Transferable Pedestrian Motion Prediction Models at Intersections

One desirable capability of autonomous cars is to accurately predict the pedestrian motion near intersections for safe and efficient trajectory planning. We are interested in developing transfer learning algorithms that can be trained on the pedestrian trajectories collected at one intersection and yet still provide accurate predictions of the trajectories at another, previously unseen intersection. We first discussed the feature selection for transferable pedestrian motion models in general. Following this discussion, we developed one transferable pedestrian motion prediction algorithm based on Inverse Reinforcement Learning (IRL) that infers pedestrian intentions and predicts future trajectories based on observed trajectory. We evaluated our algorithm on a dataset collected at two intersections, trained at one intersection and tested at the other intersection. We used the accuracy of augmented semi-nonnegative sparse coding (ASNSC), trained and tested at the same intersection as a baseline. The result shows that the proposed algorithm improves the baseline accuracy by 40% in the non-transfer task, and 16% in the transfer task.

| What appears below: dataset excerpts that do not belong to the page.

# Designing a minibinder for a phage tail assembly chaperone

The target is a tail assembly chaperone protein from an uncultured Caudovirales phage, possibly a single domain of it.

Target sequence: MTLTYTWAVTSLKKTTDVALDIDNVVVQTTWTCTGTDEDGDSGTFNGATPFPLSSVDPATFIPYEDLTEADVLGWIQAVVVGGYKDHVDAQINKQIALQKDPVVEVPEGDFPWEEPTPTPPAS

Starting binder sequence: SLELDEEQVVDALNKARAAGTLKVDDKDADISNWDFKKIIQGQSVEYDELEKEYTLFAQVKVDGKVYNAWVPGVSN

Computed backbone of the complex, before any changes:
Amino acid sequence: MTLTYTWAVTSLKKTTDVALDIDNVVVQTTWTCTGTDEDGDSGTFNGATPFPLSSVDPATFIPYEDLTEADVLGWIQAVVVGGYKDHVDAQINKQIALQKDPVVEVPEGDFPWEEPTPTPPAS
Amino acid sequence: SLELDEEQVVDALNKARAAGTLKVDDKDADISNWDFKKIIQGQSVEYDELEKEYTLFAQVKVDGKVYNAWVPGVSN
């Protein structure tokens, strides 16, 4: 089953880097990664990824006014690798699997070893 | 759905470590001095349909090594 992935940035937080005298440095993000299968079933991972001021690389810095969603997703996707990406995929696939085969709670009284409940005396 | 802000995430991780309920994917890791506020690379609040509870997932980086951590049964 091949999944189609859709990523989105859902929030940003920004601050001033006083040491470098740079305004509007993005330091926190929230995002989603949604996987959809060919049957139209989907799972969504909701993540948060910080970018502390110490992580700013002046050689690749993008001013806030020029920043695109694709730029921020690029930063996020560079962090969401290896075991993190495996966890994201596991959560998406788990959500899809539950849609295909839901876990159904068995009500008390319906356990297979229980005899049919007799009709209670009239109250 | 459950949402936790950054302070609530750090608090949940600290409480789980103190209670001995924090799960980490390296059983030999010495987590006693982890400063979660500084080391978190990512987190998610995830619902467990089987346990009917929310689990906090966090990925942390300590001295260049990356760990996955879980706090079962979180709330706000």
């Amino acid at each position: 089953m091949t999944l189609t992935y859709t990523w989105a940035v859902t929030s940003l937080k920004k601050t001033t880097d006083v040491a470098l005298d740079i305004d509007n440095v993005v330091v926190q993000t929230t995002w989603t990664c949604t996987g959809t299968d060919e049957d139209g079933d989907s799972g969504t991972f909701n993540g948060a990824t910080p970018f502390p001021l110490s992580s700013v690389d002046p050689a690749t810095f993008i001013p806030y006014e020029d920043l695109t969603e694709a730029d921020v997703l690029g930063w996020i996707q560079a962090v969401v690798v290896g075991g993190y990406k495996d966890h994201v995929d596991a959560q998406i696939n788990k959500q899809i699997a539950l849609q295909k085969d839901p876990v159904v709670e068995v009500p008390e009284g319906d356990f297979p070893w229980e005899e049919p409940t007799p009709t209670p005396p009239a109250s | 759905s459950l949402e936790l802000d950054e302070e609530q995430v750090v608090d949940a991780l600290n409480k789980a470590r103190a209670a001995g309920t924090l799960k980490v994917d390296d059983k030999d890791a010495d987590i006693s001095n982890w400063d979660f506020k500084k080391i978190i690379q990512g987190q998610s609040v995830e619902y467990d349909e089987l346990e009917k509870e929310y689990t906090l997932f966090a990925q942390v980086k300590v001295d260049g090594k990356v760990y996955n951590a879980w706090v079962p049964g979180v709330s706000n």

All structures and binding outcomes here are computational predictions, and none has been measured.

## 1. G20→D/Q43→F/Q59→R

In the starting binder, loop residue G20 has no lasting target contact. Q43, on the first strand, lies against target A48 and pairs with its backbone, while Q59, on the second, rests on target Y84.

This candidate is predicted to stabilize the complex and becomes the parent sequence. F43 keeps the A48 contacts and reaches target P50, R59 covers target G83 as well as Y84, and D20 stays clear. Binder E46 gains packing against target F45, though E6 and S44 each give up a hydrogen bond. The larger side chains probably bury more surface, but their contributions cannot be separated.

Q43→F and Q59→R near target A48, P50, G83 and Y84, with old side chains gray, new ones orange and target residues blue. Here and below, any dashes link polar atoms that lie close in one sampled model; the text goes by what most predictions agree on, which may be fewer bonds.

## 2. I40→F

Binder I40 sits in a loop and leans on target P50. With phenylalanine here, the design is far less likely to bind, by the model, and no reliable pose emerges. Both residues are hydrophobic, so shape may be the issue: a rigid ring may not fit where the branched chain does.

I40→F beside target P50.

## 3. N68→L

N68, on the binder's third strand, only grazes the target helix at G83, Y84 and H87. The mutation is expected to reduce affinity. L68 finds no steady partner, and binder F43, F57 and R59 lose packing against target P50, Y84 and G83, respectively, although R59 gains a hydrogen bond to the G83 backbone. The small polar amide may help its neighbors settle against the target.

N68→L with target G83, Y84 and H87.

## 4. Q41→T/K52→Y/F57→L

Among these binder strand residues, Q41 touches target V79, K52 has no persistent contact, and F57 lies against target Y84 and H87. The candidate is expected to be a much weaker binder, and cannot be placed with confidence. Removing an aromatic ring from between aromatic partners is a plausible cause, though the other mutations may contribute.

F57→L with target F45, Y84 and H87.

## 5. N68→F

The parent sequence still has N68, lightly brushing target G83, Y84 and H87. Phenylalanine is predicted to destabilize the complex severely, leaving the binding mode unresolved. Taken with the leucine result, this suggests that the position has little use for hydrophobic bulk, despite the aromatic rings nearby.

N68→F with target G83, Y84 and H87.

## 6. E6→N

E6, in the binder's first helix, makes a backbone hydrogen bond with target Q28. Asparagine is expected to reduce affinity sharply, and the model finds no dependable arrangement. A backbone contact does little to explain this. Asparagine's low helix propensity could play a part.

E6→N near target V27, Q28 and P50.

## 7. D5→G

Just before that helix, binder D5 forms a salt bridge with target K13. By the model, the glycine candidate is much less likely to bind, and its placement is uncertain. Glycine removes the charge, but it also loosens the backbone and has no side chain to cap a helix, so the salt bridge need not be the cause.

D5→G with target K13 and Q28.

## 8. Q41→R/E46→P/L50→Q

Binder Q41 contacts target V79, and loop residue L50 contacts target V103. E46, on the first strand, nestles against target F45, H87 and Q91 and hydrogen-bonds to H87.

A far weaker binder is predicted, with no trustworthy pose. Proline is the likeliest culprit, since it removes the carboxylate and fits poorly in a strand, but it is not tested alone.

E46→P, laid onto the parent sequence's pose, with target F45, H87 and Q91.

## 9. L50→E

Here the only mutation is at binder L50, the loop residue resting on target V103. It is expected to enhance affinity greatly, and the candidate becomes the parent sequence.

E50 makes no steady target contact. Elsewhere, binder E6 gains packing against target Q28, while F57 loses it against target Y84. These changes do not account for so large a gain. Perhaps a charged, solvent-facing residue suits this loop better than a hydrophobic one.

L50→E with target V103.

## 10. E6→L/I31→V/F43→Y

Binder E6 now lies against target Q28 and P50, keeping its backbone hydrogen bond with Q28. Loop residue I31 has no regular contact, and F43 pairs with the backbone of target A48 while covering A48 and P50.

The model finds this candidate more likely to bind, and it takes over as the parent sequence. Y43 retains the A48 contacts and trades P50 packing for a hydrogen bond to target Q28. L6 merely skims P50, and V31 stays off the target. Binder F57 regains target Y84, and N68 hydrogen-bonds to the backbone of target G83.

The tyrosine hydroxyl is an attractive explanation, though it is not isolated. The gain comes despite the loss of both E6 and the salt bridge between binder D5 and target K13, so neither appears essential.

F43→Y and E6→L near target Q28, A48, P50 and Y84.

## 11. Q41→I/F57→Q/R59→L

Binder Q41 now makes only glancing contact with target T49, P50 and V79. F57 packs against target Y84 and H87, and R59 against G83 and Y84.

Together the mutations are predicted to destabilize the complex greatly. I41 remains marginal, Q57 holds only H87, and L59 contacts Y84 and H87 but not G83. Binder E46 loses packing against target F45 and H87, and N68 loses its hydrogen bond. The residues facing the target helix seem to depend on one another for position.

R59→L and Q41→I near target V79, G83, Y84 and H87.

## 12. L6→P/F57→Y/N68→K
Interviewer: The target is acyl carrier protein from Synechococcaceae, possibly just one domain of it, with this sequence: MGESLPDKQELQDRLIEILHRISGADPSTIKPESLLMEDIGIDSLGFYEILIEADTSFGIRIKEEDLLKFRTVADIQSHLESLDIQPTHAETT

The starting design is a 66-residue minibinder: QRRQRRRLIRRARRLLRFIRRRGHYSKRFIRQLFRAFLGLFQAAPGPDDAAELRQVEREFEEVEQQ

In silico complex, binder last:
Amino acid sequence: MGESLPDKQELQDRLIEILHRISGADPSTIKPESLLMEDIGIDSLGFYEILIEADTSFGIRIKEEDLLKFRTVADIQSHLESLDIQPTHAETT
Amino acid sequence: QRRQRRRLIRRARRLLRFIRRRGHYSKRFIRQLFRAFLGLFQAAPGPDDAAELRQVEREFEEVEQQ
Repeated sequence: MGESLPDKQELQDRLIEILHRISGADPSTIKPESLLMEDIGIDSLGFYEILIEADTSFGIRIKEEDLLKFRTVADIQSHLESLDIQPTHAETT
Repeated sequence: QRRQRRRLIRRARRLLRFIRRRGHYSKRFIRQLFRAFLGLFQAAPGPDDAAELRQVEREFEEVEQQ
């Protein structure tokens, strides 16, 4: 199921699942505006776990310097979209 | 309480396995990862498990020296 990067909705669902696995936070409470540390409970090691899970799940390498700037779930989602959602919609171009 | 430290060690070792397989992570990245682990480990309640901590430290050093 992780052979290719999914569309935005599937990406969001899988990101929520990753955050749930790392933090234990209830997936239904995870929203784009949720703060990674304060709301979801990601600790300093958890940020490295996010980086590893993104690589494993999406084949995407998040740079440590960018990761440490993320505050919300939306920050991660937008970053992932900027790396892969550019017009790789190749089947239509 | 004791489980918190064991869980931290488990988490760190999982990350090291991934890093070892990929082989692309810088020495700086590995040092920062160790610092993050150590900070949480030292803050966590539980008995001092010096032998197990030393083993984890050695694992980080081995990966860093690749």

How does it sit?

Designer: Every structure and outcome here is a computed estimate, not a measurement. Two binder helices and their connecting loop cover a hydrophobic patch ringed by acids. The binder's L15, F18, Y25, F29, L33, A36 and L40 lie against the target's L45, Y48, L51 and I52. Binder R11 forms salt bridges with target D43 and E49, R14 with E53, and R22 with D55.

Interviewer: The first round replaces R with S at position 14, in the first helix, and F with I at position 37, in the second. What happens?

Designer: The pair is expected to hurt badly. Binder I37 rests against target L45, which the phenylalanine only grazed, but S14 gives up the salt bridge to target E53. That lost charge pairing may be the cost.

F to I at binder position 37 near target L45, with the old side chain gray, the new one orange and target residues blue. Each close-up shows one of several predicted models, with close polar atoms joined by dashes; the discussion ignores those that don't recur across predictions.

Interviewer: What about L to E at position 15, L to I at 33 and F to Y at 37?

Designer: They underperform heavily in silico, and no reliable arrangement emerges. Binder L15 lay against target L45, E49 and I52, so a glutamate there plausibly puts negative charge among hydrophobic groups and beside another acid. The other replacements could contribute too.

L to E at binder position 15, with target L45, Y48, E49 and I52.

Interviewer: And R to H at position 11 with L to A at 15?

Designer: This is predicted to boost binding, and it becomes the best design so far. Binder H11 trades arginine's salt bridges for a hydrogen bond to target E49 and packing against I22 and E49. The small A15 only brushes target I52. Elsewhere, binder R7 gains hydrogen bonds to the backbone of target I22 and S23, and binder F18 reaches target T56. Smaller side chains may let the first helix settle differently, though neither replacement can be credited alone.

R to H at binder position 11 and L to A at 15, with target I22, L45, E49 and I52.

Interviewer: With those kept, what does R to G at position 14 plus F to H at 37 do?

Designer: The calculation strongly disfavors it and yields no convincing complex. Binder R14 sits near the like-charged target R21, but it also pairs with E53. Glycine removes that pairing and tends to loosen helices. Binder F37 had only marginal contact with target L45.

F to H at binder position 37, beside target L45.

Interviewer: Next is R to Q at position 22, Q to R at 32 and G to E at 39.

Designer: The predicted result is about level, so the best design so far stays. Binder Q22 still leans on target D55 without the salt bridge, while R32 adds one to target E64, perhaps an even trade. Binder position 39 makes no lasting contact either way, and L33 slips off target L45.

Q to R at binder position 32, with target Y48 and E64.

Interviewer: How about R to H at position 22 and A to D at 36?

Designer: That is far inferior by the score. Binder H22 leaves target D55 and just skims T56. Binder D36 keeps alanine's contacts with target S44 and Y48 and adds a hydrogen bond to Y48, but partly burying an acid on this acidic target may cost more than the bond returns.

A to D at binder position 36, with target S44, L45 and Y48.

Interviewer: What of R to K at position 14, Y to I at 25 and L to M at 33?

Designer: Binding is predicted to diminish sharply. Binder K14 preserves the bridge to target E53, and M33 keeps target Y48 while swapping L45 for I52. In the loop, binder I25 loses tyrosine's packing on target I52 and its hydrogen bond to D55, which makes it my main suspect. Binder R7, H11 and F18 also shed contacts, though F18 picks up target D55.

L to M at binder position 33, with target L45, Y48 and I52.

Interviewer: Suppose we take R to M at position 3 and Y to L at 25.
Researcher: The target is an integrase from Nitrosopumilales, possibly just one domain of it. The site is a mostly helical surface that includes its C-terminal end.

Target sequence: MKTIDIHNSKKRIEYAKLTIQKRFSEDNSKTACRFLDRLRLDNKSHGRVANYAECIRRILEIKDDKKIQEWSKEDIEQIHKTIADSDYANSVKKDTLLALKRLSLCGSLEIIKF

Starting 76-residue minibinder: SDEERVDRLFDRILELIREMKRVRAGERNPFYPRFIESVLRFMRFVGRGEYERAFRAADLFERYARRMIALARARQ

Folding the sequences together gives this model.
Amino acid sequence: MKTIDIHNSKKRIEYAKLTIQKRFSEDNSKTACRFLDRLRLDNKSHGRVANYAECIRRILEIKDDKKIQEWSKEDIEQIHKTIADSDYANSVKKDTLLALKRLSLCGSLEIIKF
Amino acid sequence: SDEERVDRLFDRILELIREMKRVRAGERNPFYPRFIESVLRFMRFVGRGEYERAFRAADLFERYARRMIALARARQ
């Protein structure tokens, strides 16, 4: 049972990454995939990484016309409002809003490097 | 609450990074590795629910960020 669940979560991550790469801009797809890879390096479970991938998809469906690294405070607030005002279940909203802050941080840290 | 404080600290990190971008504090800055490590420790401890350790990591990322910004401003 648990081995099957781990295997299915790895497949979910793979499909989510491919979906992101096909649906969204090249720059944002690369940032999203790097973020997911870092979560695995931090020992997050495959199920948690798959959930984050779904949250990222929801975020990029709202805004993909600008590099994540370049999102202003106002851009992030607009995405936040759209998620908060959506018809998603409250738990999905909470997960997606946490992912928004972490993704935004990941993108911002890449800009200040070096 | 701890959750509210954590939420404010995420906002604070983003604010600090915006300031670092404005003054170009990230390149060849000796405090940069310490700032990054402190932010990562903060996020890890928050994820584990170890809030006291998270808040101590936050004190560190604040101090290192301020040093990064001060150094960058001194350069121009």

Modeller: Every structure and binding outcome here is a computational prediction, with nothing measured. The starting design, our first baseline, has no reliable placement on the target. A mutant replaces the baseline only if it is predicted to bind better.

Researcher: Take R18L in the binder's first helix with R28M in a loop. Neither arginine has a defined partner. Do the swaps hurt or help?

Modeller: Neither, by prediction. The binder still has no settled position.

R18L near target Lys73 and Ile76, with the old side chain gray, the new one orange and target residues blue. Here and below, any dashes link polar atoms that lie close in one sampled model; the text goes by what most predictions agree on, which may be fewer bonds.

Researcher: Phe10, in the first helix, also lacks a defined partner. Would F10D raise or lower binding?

Enhancement of Low-cost GNSS Localization in Connected Vehicle Networks Using Rao-Blackwellized Particle Filters

An essential function for automated vehicle technologies is accurate localization. It is difficult, however, to achieve lane-level accuracy with low-cost Global Navigation Satellite System (GNSS) receivers due to the biased noisy pseudo-range measurements. Approaches such as Differential GNSS can improve the accuracy, but usually require an enormous amount of investment in base stations. The emerging connected vehicle technologies provide an alternative approach to improving the localization accuracy. It has been shown in this paper that localization accuracy can be enhanced by fusing GNSS information within a group of connected vehicles and matching the configuration of the group to a digital map to eliminate the common bias in localization. A Rao-Blackwellized particle filter (RBPF) was used to jointly estimate the common biases of the pseudo-ranges and the vehicles positions. Multipath biases, which are non-common to vehicles, were mitigated by a multi-hypothesis detection-rejection approach. The temporal correlation was exploited through the prediction-update process. The proposed approach was compared to the existing static and smoothed static methods in the intersection scenario. Simulation results show that the proposed algorithm reduced the estimation error by fifty percent and reduced the estimation variance by two orders of magnitude.